Task statement: Once you reach the line containing "Y20N near target", copy it and every line after it exactly, through the end of the data below.

= Beginning of Section =

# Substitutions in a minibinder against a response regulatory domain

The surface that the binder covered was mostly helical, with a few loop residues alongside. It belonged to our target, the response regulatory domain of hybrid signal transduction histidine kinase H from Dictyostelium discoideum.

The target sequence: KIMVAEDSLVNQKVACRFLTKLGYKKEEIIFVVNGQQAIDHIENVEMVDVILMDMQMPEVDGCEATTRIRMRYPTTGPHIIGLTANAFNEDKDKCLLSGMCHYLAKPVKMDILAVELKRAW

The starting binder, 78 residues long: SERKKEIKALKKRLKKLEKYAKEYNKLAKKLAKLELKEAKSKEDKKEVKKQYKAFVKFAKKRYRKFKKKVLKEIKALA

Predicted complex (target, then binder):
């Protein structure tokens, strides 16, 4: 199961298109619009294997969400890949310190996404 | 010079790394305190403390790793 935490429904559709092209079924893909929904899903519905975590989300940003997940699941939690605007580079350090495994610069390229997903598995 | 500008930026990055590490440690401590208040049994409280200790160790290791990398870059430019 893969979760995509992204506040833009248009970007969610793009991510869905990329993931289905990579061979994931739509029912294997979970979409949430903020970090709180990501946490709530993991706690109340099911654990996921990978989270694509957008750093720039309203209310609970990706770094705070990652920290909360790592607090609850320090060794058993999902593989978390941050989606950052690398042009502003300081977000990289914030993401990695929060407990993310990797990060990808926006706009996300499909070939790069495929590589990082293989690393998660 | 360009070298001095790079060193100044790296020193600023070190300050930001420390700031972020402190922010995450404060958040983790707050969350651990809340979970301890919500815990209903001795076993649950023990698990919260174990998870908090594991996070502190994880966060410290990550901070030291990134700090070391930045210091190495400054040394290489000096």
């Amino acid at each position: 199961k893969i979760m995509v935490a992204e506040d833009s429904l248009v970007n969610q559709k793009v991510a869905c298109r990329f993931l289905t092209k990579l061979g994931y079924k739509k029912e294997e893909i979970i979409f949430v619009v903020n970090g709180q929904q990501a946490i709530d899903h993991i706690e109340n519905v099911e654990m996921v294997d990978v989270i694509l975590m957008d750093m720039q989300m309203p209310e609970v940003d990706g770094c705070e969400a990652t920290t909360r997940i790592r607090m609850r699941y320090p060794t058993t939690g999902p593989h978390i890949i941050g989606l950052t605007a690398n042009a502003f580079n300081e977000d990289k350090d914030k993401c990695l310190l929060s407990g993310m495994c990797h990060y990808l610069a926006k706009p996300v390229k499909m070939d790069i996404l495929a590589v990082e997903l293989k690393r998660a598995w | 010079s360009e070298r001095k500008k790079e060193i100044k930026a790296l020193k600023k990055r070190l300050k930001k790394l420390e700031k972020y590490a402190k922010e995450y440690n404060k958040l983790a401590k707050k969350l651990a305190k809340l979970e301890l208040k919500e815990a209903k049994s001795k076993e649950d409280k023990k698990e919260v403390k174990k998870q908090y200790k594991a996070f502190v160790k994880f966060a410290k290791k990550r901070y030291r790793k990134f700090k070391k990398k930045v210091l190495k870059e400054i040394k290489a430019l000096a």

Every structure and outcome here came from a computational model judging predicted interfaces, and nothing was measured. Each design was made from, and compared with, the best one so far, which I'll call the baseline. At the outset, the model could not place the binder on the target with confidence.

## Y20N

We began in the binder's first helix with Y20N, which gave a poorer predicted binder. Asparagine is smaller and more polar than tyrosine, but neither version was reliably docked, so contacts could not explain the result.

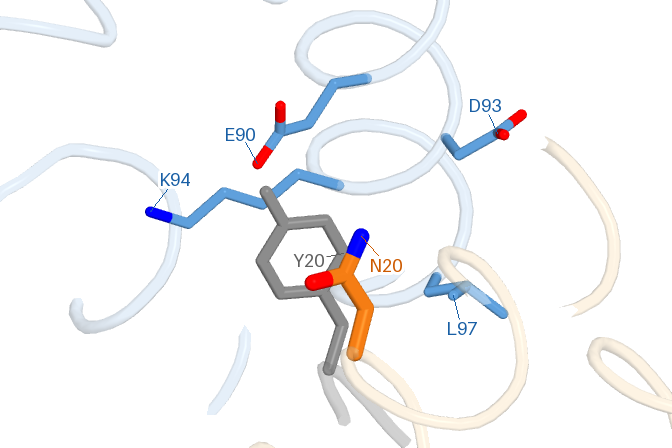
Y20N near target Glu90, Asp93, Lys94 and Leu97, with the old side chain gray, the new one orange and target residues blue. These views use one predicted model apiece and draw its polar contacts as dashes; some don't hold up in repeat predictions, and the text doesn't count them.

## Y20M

= End of Section =

Task solution:
Y20N near target Glu90, Asp93, Lys94 and Leu97, with the old side chain gray, the new one orange and target residues blue. These views use one predicted model apiece and draw its polar contacts as dashes; some don't hold up in repeat predictions, and the text doesn't count them.

## Y20M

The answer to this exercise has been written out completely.